Qué me importa...

Pilar Uriarte / Foto: claroscuro.com.mx
Algunas consideraciones frente a la divulgación de la iniciativa de reasentamiento de refugiados salvadoreños en Uruguay.

Como reguero de pólvora se contagia en la prensa la noticia de que Uruguay recibirá un nuevo grupo de personas, ya refugiadas, para ser reasentadas aquí. No faltará la chispa que encienda la indignación colectiva. Dado que ya sabemos cuándo, quiénes y desde dónde; qué se les dará y qué precisan para ser seleccionados (solo aquellos que se adapten al criterio podrán venir); no nos resultará difícil juzgar los procesos de radicación en nuestro país y disparar análisis rápidos sobre sus fracasos o nuestros éxitos.

El refugio, en tanto herramienta de protección de derechos humanos, impone (no de forma arbitraria, sino porque lo precisa para funcionar efectivamente) la protección de la identidad y la intimidad de las personas que se acogen a él, la confidencialidad de su situación y de su trayectoria, así como de la asociación indiscriminada de su historia específica, a todas las situaciones de crisis presentes en su lugar de origen.

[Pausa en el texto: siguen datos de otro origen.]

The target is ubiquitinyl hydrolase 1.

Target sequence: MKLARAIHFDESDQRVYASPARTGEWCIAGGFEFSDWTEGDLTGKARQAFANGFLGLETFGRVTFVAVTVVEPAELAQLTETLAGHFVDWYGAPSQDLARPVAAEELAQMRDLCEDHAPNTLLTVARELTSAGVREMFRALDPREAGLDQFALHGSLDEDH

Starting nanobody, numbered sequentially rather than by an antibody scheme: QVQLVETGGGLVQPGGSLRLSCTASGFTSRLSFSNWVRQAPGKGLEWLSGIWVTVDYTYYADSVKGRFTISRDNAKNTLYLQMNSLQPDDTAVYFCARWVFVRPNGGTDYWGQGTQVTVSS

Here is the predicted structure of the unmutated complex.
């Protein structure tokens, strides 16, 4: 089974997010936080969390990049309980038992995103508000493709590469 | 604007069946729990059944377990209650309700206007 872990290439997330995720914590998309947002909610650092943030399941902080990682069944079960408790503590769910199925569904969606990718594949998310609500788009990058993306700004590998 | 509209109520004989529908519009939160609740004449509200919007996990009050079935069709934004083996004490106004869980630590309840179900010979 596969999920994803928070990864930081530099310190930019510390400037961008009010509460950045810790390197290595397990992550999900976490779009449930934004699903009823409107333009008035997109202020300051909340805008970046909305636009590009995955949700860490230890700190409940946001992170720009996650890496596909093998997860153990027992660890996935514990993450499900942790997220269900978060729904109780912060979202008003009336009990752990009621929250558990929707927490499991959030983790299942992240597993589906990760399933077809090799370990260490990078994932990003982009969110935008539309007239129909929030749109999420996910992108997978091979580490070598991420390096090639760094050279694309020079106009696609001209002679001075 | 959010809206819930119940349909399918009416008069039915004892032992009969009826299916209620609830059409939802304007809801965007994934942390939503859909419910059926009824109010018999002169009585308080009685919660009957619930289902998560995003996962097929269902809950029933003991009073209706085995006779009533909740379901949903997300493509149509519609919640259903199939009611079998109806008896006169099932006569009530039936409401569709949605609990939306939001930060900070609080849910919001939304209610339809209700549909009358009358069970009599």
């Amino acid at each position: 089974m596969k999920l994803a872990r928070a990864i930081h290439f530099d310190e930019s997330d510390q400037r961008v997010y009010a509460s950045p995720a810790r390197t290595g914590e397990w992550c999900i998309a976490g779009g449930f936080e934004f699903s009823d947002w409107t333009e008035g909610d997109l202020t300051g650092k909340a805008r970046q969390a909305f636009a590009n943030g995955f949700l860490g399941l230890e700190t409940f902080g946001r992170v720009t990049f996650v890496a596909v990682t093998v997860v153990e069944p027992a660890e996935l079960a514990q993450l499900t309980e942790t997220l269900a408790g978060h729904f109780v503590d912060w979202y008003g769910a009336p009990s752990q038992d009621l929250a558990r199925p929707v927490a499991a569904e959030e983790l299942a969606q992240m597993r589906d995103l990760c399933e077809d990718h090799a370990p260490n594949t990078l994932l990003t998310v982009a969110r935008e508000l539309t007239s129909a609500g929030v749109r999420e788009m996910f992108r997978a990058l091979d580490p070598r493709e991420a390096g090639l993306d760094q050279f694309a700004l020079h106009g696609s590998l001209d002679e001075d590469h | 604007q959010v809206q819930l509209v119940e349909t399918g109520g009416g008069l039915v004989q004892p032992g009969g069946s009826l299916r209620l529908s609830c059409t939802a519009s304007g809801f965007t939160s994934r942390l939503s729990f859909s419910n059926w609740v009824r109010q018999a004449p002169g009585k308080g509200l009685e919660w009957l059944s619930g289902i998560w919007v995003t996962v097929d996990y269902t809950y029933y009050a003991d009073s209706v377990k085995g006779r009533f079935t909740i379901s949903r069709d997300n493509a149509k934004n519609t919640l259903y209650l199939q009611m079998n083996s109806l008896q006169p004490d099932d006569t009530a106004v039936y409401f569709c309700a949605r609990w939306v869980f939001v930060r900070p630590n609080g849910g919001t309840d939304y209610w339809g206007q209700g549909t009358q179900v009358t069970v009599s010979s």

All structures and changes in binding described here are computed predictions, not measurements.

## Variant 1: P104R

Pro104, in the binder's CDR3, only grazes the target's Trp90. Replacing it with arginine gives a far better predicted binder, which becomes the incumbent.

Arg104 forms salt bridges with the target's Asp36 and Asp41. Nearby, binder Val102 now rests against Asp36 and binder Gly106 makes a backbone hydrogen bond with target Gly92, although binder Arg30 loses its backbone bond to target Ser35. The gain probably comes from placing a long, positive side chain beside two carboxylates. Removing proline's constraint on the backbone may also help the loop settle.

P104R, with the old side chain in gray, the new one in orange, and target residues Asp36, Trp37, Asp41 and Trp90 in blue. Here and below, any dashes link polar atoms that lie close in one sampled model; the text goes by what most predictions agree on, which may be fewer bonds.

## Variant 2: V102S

¿Significa esto que como sociedad debamos permanecer ajenos a lo que sucede con los refugiados y reasentados en nuestro país? SI y NO.

Cuándo llegan; quiénes son; a qué escuelas van sus hijos; si son diferentes a nosotros: qué ropas usan, qué comen; si se sienten felices o no, o si (como la mayoría de nosotros) atraviesan por ambos sentimientos de forma ambivalente; cuánto dinero les da el estado a cada uno; qué más les da o qué otra cosa les niega.... El conocimiento y la divulgación de esos datos no ayuda en nada a una efectiva protección de estas personas o grupos familiares, ni facilita el acceso pleno al goce de derechos, que debiera ser el objetivo de estas iniciativas. Es más, a la luz de experiencias previas, podríamos decir que los dificulta.

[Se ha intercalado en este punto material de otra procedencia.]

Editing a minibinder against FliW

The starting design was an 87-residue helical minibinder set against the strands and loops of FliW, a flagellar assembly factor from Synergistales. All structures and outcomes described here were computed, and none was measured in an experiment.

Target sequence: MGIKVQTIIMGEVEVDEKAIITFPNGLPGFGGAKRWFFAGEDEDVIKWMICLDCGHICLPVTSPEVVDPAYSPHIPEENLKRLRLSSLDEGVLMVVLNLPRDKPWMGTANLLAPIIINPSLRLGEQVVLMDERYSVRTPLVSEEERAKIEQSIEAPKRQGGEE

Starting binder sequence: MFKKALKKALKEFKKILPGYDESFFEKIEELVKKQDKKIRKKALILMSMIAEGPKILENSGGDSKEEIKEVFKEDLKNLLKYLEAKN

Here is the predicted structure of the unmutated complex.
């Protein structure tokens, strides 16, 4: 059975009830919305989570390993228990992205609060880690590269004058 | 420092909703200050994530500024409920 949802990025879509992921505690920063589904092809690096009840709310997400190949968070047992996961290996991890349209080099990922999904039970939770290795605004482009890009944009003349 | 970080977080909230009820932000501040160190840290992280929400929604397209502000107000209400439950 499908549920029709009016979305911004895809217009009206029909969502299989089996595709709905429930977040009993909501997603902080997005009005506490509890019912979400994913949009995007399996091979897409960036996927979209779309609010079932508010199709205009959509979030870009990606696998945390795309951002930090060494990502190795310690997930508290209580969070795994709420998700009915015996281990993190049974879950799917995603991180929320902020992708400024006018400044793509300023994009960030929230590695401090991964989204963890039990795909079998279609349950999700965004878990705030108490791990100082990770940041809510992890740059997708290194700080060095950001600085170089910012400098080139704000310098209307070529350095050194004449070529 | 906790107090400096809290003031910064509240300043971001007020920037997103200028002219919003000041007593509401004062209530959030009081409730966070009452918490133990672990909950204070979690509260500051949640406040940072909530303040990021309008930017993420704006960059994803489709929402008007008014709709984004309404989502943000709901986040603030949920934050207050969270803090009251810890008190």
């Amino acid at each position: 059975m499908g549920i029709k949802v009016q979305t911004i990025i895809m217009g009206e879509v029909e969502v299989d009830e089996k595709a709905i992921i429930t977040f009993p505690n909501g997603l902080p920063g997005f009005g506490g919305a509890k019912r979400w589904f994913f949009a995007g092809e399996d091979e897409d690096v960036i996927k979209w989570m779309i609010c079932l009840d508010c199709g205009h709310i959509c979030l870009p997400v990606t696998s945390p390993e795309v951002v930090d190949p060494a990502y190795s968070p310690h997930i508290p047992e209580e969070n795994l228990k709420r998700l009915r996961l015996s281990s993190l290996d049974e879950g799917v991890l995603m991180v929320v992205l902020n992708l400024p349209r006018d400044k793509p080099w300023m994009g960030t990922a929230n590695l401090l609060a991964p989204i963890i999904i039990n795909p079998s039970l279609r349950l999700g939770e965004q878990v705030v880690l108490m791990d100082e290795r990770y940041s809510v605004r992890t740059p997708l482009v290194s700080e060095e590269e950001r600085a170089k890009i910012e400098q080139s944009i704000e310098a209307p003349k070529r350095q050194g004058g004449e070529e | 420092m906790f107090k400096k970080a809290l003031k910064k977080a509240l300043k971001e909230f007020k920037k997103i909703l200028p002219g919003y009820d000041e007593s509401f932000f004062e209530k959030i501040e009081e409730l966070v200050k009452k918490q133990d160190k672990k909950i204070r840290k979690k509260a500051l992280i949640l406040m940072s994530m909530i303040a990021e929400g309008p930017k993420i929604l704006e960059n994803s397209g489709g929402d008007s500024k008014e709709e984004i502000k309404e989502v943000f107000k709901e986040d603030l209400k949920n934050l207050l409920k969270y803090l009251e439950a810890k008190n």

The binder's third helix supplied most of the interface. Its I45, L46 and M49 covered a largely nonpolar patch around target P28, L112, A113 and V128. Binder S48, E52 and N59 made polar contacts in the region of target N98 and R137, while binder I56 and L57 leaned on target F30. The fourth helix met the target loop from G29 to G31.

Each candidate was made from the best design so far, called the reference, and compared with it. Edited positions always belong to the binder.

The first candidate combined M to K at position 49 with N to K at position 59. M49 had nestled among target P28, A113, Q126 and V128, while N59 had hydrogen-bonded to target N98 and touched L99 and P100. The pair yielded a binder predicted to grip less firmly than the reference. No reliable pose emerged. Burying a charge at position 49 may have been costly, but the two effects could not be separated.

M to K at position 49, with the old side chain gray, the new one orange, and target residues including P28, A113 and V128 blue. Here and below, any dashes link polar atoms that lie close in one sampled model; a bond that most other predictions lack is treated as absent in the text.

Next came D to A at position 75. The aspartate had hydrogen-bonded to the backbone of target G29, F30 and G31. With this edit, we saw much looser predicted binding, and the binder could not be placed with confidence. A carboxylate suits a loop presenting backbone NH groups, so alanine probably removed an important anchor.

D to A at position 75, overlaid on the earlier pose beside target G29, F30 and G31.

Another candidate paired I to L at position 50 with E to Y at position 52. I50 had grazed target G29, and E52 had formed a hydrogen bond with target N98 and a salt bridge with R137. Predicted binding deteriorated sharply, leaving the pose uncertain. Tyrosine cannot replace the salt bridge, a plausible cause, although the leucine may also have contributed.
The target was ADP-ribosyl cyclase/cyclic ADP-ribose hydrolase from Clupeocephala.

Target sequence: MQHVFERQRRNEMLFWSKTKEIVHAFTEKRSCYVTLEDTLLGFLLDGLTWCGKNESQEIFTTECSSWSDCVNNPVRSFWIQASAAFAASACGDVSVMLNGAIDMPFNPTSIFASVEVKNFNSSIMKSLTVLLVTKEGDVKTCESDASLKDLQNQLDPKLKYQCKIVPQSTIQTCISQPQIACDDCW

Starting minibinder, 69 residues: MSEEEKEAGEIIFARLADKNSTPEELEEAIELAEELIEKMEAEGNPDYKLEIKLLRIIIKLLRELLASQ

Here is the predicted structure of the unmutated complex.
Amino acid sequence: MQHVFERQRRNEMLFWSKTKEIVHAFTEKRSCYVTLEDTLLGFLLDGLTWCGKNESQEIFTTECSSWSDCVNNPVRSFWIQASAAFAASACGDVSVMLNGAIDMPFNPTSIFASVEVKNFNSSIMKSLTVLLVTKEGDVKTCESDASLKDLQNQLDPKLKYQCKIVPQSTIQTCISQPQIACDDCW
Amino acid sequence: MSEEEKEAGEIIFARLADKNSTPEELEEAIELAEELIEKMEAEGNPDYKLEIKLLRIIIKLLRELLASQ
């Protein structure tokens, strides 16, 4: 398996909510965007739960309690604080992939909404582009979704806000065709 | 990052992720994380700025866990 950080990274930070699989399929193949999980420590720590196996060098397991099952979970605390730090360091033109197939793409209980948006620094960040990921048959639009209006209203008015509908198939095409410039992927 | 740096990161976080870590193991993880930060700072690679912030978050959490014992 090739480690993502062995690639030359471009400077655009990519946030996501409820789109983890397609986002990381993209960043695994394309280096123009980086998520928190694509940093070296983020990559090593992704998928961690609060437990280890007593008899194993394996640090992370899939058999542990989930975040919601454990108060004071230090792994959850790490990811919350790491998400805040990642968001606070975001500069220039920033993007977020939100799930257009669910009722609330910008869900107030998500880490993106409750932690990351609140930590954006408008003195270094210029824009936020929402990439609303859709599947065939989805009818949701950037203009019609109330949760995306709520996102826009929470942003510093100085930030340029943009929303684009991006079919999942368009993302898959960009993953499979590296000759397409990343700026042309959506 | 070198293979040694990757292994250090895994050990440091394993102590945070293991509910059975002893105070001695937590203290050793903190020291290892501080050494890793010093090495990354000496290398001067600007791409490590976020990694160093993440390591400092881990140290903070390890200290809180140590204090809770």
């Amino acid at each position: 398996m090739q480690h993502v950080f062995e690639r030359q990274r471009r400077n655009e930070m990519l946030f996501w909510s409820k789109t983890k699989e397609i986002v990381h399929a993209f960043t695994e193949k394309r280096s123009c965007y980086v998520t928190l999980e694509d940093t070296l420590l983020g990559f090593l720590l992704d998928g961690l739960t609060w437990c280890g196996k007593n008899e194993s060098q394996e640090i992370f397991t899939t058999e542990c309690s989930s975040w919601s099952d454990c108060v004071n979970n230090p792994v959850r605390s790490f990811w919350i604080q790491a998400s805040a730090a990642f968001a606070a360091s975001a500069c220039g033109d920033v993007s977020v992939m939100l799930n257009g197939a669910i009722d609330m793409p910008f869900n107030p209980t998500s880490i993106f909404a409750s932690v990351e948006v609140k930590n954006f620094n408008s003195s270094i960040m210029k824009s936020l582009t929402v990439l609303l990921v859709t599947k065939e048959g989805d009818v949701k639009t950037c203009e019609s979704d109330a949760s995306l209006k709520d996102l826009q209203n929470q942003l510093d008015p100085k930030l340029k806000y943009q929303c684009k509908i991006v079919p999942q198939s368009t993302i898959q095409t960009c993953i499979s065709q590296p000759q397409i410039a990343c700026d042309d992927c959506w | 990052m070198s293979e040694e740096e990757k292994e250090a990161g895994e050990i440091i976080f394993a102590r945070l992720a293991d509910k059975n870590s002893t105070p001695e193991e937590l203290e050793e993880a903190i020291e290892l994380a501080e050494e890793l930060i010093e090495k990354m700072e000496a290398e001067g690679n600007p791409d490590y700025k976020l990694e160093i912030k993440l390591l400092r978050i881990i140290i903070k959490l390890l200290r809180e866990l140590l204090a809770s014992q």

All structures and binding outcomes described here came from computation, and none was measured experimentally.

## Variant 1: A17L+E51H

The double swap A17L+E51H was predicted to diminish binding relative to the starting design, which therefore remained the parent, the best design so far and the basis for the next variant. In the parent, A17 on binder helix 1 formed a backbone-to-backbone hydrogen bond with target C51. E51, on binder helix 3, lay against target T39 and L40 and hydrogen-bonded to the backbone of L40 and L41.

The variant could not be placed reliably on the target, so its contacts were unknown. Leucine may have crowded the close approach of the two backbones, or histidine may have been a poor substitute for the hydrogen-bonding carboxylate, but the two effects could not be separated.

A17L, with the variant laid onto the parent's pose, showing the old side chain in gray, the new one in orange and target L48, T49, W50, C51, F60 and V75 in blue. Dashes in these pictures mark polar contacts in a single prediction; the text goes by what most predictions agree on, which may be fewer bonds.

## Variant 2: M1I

Cuáles son las prioridades y los criterios para el diseño de estas iniciativas, cuál es la planificación para que ellas evolucionen hacia recibir más o menos personas. Cuál es la viabilidad de esa previsión. Qué recursos económicos, técnicos y humanos son puestos a disposición para su funcionamiento y de qué forma se administran; qué éxito tuvieron. Cómo se evaluaron experiencias anteriores, cuántas personas finalmente se asentaron en nuestro país. Estas parecen ser las preguntas que una sociedad responsable se debiera hacer en torno a la forma en que a través de la solidaridad internacional, dejamos de ver únicamente nuestros problemas y tendemos lazos hacia el exterior.

En casi todo lo que refiere a información sobre refugiados en nuestro país, pasamos de la indiferencia a la indiscreción de un plumazo. Los insumos que recibimos desde la prensa alimentan esta ecuación. Buscamos, porque precisamos, el relato de lo que efectivamente sufrieron, para saber si merecen lo que se les da. Tomamos nota de su agradecimiento, para confirmar si valió la pena. Exigimos coherencia, agradecimiento, armonía, flexibilidad a las personas destinatarias de nuestra iniciativa, de todos y cada uno de ellos, para sentirnos satisfechos. Como si la reverencia o el descontento con el Uruguay (¿su sociedad? ¿su economía? ¿sus autoridades (o las autoridades responsables del reasentamiento)? fuera el peso y la medida de todas las cosas.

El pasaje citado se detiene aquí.